Тут Домини охнула: Поль больно сжал ее руку и поднес к губам.
— Как по-женски — одновременно угрожать и плакать, — проговорил он, целуя ее пальцы.
— Я-я… я н-не…
— Не женственна? — насмешничал он.
— Н-не п-плачу, ты, зверь. — Домини упала на кровать, зарылась лицом в его плечо и наконец дала волю давно копившимся слезам. — Ох, мой Самсон, на сей раз ты действительно разрушил все преграды, — наконец сказала она, вытирая щеки полой его куртки.
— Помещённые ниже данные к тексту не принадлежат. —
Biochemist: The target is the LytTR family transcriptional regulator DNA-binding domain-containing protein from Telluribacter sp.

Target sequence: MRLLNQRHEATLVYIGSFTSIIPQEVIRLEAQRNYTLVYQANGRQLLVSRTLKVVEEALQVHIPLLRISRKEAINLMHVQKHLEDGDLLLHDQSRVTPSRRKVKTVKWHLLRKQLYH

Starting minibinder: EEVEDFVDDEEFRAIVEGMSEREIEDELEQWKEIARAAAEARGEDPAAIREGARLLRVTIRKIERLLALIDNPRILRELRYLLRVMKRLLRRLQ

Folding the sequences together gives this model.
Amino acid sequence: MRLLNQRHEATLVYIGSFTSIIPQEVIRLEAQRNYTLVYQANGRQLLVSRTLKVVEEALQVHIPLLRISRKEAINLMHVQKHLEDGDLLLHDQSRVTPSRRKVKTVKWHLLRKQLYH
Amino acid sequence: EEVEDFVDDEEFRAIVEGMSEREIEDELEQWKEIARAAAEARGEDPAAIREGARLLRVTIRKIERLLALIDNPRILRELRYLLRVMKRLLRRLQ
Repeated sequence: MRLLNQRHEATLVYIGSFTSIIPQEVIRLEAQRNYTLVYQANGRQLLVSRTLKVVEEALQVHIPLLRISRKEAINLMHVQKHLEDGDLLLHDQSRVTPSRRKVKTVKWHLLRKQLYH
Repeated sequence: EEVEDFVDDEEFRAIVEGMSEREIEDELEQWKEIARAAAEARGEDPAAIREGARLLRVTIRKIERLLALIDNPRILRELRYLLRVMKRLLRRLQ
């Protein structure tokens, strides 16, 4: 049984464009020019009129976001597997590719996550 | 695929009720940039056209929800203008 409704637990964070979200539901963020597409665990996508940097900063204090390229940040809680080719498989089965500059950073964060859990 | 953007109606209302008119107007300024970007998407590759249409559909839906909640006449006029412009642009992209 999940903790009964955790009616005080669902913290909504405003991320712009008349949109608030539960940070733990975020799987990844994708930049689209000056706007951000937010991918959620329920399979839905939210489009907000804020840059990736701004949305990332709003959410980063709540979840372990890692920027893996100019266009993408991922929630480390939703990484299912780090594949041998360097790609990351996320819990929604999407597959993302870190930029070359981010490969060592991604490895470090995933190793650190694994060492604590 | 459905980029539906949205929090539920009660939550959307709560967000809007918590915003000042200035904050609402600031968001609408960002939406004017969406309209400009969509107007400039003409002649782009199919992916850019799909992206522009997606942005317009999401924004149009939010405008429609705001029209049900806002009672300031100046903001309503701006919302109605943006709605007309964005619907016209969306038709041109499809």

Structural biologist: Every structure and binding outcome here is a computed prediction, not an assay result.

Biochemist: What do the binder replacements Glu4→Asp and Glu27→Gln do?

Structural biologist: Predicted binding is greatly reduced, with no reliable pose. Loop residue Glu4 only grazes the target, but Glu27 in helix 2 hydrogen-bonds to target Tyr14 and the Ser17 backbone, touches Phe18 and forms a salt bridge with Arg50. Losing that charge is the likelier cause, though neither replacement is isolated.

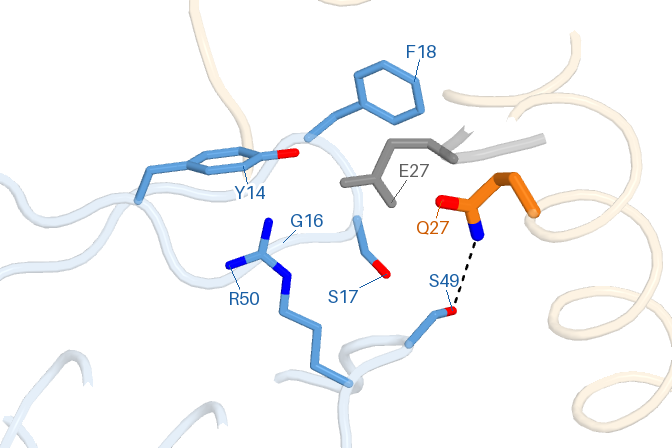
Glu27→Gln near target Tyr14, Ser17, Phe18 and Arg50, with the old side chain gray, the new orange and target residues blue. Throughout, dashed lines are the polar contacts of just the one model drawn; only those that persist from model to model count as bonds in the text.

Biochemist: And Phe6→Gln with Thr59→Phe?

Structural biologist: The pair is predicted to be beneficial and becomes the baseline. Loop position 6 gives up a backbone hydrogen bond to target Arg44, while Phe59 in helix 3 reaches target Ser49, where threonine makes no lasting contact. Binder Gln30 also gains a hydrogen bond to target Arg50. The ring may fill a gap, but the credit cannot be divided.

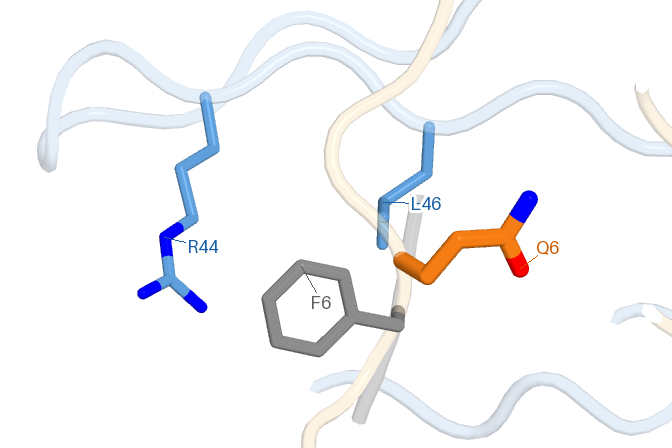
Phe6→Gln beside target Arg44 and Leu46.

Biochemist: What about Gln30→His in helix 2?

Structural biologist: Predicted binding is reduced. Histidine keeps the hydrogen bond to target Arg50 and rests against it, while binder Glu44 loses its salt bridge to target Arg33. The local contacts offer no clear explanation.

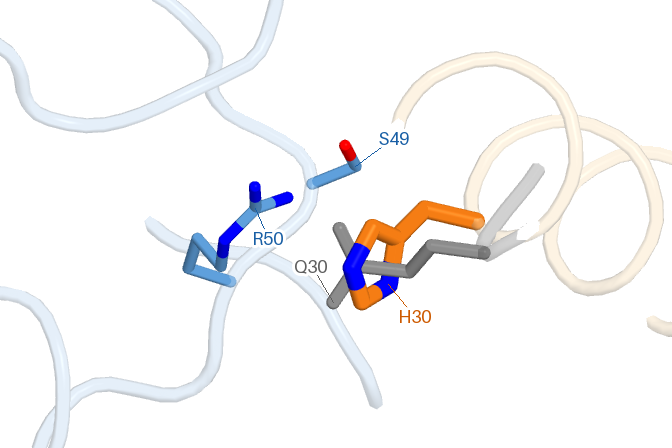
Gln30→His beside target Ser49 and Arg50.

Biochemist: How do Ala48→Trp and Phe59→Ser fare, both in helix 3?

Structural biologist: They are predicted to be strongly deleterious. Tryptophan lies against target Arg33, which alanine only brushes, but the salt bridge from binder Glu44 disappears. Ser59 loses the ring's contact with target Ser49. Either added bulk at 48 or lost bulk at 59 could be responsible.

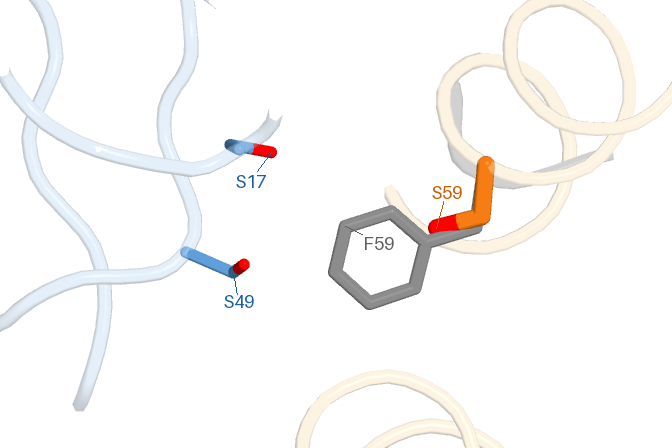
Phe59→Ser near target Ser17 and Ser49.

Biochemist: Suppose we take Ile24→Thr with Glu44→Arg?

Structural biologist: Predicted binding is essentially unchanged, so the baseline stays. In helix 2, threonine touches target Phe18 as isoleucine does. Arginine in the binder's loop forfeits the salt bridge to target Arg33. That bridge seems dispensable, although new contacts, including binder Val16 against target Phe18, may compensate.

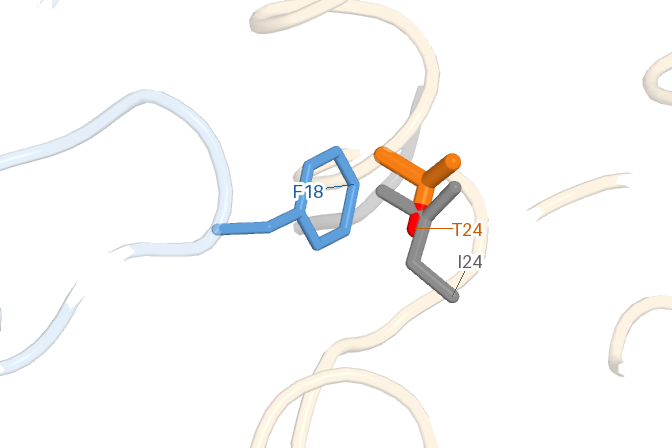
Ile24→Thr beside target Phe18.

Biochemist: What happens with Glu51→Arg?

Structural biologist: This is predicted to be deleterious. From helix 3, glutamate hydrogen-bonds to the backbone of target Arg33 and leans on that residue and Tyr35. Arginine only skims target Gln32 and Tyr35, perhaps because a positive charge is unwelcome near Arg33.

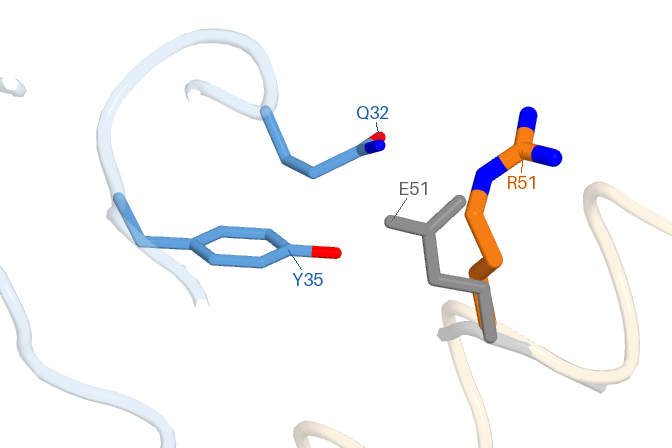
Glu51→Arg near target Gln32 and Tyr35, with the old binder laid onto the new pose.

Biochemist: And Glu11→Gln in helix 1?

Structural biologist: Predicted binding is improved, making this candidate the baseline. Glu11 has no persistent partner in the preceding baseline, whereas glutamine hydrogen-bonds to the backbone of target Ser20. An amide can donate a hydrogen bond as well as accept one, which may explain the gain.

Поль только крепче обнял ее.
— Солнце, луна и звезды сейчас померкли для меня, Домини, как в песне Самсона, — тихо проговорил он. — Что, если для меня все так и останется?
— Вдвоем можно преодолеть горы и океаны, Поль, если двое действительно вместе и нужны друг другу.
— Она поцеловала его в углубление щеки. — Ты сейчас стал немного поглаже, родной. — После операции ты выглядел ужасно, весь обросший и похожий на пирата.
— Я тебя пугал? — Поль гладил ее волосы.
— Разве было время, когда ты меня не пугал? — со смехом спросила Домини.
Руки Поля стали жестокими, губы зарылись в ее волосы.
— Больше всего на свете мне нужна была ты, Домини, — хрипло сказал он. Не хватало места для сострадания ни к тебе, ни к себе. Ты понимаешь?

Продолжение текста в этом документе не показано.